Working data>
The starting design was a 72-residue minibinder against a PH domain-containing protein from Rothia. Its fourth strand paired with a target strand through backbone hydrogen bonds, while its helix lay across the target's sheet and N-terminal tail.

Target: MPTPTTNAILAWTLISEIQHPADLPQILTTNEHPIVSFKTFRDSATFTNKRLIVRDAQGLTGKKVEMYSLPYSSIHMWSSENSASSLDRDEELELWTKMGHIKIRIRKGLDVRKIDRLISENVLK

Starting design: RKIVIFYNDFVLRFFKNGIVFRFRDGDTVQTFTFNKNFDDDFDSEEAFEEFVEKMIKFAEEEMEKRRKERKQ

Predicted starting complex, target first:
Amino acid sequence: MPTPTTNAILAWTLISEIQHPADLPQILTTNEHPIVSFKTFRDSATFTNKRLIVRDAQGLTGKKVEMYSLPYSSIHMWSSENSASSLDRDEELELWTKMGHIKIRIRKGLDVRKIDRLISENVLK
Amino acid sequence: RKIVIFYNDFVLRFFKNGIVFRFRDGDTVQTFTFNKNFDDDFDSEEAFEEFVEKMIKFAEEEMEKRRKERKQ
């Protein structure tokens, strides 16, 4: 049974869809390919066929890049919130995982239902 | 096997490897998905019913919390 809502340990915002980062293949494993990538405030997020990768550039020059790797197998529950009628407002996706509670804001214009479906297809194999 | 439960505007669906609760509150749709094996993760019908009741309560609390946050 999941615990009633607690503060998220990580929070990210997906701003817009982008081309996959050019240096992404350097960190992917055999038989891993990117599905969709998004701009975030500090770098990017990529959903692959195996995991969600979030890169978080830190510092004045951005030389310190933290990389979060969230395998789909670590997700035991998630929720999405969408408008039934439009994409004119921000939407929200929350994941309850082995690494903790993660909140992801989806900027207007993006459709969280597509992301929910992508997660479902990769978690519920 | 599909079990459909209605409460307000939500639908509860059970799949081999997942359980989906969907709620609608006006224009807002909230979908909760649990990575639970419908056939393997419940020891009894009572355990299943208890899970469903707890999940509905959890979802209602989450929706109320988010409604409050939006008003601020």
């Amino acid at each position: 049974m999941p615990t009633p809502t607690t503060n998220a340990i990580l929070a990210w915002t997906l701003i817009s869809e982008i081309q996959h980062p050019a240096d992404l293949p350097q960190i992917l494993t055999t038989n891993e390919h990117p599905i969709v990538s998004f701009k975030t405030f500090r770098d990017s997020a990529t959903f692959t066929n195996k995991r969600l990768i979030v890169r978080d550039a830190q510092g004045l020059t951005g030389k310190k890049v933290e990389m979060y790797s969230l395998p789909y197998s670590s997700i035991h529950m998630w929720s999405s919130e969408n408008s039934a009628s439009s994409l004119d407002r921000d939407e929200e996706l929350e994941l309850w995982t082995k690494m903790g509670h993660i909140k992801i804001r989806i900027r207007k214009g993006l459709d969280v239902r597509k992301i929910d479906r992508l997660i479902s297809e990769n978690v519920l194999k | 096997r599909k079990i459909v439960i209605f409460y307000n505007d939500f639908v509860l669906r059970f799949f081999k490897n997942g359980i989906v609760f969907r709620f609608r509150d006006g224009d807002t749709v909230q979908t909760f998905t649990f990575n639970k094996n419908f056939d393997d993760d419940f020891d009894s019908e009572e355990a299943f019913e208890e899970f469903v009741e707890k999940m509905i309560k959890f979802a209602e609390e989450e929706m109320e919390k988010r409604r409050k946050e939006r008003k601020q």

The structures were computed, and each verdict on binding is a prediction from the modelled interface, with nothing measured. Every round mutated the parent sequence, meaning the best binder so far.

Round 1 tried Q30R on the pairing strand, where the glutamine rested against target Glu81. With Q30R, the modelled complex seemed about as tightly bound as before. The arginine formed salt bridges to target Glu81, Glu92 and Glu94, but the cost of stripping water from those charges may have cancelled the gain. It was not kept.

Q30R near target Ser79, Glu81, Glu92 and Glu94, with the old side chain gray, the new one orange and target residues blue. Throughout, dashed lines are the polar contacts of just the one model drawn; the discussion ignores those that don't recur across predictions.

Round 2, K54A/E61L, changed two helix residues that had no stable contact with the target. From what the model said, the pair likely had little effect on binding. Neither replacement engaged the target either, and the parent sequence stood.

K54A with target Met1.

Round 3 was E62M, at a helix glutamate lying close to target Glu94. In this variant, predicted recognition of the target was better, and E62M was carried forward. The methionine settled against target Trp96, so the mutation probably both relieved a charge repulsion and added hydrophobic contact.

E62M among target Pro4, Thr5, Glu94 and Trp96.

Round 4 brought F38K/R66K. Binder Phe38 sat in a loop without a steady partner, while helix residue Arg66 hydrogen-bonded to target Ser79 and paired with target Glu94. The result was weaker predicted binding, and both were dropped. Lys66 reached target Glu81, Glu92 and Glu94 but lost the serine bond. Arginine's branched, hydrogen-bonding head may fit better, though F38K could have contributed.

The problem>
When you reach the line with "Round 3 was" in the records above, start writing out lines exactly, and stop once the line with "E62M among target" has been written; include nothing else.

Result for this task>
Round 3 was E62M, at a helix glutamate lying close to target Glu94. In this variant, predicted recognition of the target was better, and E62M was carried forward. The methionine settled against target Trp96, so the mutation probably both relieved a charge repulsion and added hydrophobic contact.

E62M among target Pro4, Thr5, Glu94 and Trp96.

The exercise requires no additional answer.